Data provided >>
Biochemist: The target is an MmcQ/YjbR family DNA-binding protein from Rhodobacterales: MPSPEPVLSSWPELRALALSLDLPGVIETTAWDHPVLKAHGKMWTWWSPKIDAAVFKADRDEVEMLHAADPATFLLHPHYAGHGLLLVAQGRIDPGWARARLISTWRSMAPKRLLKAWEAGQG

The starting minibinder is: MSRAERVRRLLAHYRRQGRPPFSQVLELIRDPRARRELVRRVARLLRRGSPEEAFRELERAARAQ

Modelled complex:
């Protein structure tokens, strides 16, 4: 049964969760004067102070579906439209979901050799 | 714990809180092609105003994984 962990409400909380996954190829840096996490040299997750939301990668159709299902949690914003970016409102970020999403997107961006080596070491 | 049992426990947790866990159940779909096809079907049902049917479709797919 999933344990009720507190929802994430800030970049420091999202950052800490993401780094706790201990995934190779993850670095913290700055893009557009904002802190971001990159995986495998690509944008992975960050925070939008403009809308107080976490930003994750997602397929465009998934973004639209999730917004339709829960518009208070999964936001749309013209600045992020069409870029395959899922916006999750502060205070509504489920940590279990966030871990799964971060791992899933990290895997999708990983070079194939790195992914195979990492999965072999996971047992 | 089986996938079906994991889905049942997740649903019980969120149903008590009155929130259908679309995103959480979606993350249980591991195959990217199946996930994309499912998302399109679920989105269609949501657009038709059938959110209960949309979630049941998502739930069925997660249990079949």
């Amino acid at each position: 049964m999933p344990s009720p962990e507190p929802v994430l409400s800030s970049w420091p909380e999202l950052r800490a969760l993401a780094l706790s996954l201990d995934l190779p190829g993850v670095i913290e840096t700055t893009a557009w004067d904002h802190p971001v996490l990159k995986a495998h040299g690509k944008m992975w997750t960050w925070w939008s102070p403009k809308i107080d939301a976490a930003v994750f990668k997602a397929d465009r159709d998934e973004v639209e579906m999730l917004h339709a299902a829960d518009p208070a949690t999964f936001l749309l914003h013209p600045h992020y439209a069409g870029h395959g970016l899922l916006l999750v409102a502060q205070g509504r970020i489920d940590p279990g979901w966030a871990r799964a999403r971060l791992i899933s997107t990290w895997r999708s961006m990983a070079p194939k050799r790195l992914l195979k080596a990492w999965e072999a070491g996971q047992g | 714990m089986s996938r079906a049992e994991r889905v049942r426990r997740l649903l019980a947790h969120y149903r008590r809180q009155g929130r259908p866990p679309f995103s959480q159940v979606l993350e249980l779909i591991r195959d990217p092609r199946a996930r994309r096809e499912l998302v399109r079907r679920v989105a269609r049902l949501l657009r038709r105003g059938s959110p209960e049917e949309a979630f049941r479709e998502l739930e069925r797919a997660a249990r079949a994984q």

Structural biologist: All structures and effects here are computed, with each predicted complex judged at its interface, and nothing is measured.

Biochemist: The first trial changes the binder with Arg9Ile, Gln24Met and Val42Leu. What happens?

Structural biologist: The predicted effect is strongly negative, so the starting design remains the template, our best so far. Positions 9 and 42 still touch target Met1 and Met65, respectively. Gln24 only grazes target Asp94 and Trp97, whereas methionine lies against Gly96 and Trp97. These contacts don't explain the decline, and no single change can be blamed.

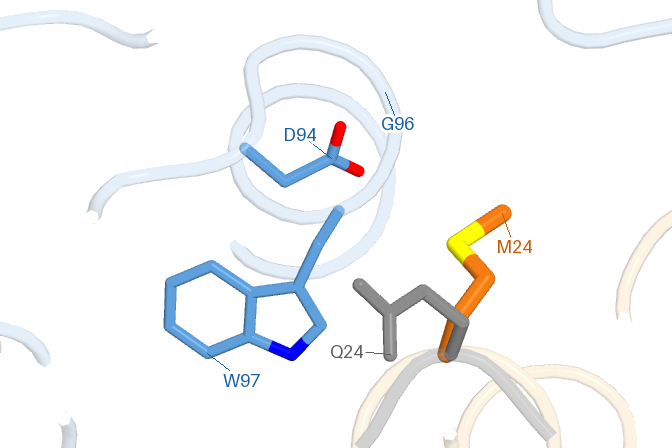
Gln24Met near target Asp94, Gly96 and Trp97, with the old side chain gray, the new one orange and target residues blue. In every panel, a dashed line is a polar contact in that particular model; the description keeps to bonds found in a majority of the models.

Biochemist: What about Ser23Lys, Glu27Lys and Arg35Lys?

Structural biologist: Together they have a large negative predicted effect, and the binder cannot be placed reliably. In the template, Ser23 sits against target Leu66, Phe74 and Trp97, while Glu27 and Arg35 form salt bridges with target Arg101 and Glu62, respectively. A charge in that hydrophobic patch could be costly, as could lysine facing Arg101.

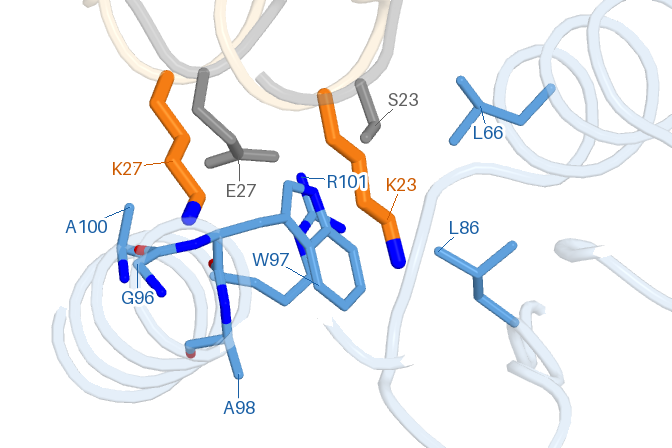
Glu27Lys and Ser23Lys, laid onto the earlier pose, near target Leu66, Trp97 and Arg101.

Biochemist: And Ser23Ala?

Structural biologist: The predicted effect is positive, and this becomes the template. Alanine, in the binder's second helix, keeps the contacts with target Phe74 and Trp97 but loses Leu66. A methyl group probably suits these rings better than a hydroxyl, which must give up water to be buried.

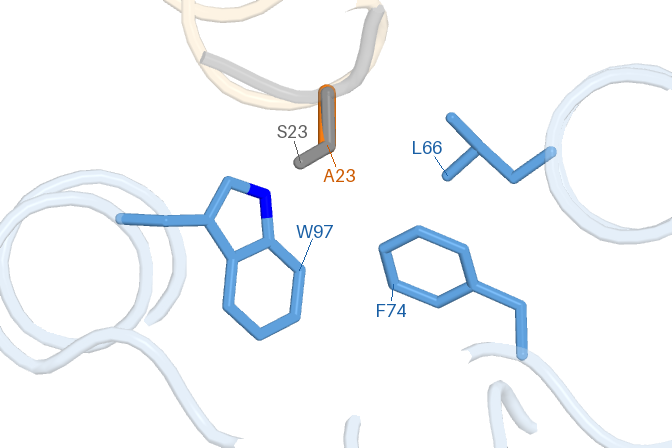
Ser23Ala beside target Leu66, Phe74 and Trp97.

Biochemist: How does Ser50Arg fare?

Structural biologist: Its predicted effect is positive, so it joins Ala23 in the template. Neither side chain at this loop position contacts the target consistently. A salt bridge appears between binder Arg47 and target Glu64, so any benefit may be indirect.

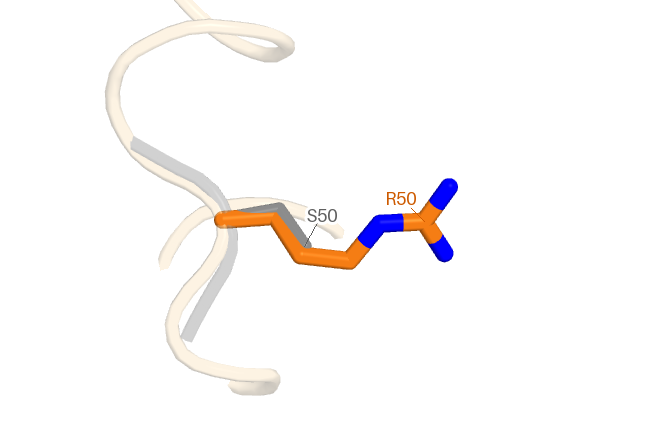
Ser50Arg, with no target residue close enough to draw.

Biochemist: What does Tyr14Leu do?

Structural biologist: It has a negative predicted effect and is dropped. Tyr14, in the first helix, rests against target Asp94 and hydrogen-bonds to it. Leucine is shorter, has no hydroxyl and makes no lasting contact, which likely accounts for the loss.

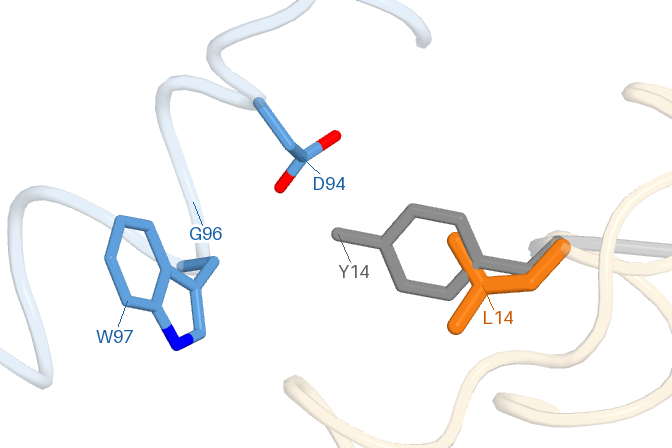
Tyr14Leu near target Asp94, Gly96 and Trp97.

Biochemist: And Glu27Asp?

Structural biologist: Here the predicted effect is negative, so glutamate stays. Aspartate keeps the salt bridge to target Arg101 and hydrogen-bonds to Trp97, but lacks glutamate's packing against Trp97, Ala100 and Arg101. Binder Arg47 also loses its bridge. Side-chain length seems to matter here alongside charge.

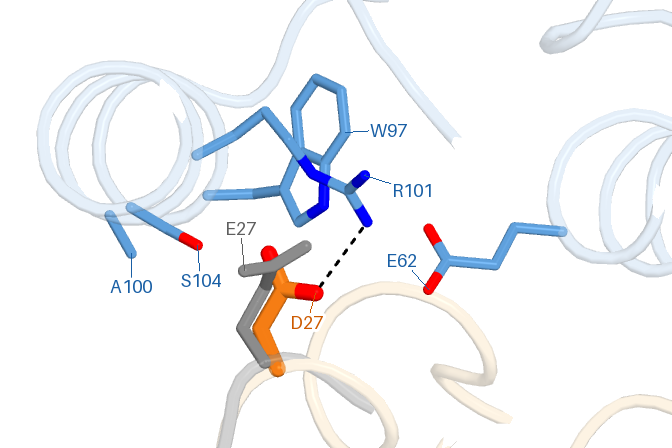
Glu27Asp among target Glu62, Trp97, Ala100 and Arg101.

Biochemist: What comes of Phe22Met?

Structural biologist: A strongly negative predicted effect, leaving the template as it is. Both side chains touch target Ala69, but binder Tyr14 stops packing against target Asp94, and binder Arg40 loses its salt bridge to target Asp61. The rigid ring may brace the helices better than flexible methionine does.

Directions for this task >>
Repeat all entries exactly. Skip the pictures.

Response to this exercise >>
Biochemist: The target is an MmcQ/YjbR family DNA-binding protein from Rhodobacterales: MPSPEPVLSSWPELRALALSLDLPGVIETTAWDHPVLKAHGKMWTWWSPKIDAAVFKADRDEVEMLHAADPATFLLHPHYAGHGLLLVAQGRIDPGWARARLISTWRSMAPKRLLKAWEAGQG

The starting minibinder is: MSRAERVRRLLAHYRRQGRPPFSQVLELIRDPRARRELVRRVARLLRRGSPEEAFRELERAARAQ

Modelled complex:
């Protein structure tokens, strides 16, 4: 049964969760004067102070579906439209979901050799 | 714990809180092609105003994984 962990409400909380996954190829840096996490040299997750939301990668159709299902949690914003970016409102970020999403997107961006080596070491 | 049992426990947790866990159940779909096809079907049902049917479709797919 999933344990009720507190929802994430800030970049420091999202950052800490993401780094706790201990995934190779993850670095913290700055893009557009904002802190971001990159995986495998690509944008992975960050925070939008403009809308107080976490930003994750997602397929465009998934973004639209999730917004339709829960518009208070999964936001749309013209600045992020069409870029395959899922916006999750502060205070509504489920940590279990966030871990799964971060791992899933990290895997999708990983070079194939790195992914195979990492999965072999996971047992 | 089986996938079906994991889905049942997740649903019980969120149903008590009155929130259908679309995103959480979606993350249980591991195959990217199946996930994309499912998302399109679920989105269609949501657009038709059938959110209960949309979630049941998502739930069925997660249990079949």
């Amino acid at each position: 049964m999933p344990s009720p962990e507190p929802v994430l409400s800030s970049w420091p909380e999202l950052r800490a969760l993401a780094l706790s996954l201990d995934l190779p190829g993850v670095i913290e840096t700055t893009a557009w004067d904002h802190p971001v996490l990159k995986a495998h040299g690509k944008m992975w997750t960050w925070w939008s102070p403009k809308i107080d939301a976490a930003v994750f990668k997602a397929d465009r159709d998934e973004v639209e579906m999730l917004h339709a299902a829960d518009p208070a949690t999964f936001l749309l914003h013209p600045h992020y439209a069409g870029h395959g970016l899922l916006l999750v409102a502060q205070g509504r970020i489920d940590p279990g979901w966030a871990r799964a999403r971060l791992i899933s997107t990290w895997r999708s961006m990983a070079p194939k050799r790195l992914l195979k080596a990492w999965e072999a070491g996971q047992g | 714990m089986s996938r079906a049992e994991r889905v049942r426990r997740l649903l019980a947790h969120y149903r008590r809180q009155g929130r259908p866990p679309f995103s959480q159940v979606l993350e249980l779909i591991r195959d990217p092609r199946a996930r994309r096809e499912l998302v399109r079907r679920v989105a269609r049902l949501l657009r038709r105003g059938s959110p209960e049917e949309a979630f049941r479709e998502l739930e069925r797919a997660a249990r079949a994984q």

Structural biologist: All structures and effects here are computed, with each predicted complex judged at its interface, and nothing is measured.

Biochemist: The first trial changes the binder with Arg9Ile, Gln24Met and Val42Leu. What happens?

Structural biologist: The predicted effect is strongly negative, so the starting design remains the template, our best so far. Positions 9 and 42 still touch target Met1 and Met65, respectively. Gln24 only grazes target Asp94 and Trp97, whereas methionine lies against Gly96 and Trp97. These contacts don't explain the decline, and no single change can be blamed.

Gln24Met near target Asp94, Gly96 and Trp97, with the old side chain gray, the new one orange and target residues blue. In every panel, a dashed line is a polar contact in that particular model; the description keeps to bonds found in a majority of the models.

Biochemist: What about Ser23Lys, Glu27Lys and Arg35Lys?

Structural biologist: Together they have a large negative predicted effect, and the binder cannot be placed reliably. In the template, Ser23 sits against target Leu66, Phe74 and Trp97, while Glu27 and Arg35 form salt bridges with target Arg101 and Glu62, respectively. A charge in that hydrophobic patch could be costly, as could lysine facing Arg101.

Glu27Lys and Ser23Lys, laid onto the earlier pose, near target Leu66, Trp97 and Arg101.

Biochemist: And Ser23Ala?

Structural biologist: The predicted effect is positive, and this becomes the template. Alanine, in the binder's second helix, keeps the contacts with target Phe74 and Trp97 but loses Leu66. A methyl group probably suits these rings better than a hydroxyl, which must give up water to be buried.

Ser23Ala beside target Leu66, Phe74 and Trp97.

Biochemist: How does Ser50Arg fare?

Structural biologist: Its predicted effect is positive, so it joins Ala23 in the template. Neither side chain at this loop position contacts the target consistently. A salt bridge appears between binder Arg47 and target Glu64, so any benefit may be indirect.

Ser50Arg, with no target residue close enough to draw.

Biochemist: What does Tyr14Leu do?

Structural biologist: It has a negative predicted effect and is dropped. Tyr14, in the first helix, rests against target Asp94 and hydrogen-bonds to it. Leucine is shorter, has no hydroxyl and makes no lasting contact, which likely accounts for the loss.

Tyr14Leu near target Asp94, Gly96 and Trp97.

Biochemist: And Glu27Asp?

Structural biologist: Here the predicted effect is negative, so glutamate stays. Aspartate keeps the salt bridge to target Arg101 and hydrogen-bonds to Trp97, but lacks glutamate's packing against Trp97, Ala100 and Arg101. Binder Arg47 also loses its bridge. Side-chain length seems to matter here alongside charge.

Glu27Asp among target Glu62, Trp97, Ala100 and Arg101.

Biochemist: What comes of Phe22Met?

Structural biologist: A strongly negative predicted effect, leaving the template as it is. Both side chains touch target Ala69, but binder Tyr14 stops packing against target Asp94, and binder Arg40 loses its salt bridge to target Asp61. The rigid ring may brace the helices better than flexible methionine does.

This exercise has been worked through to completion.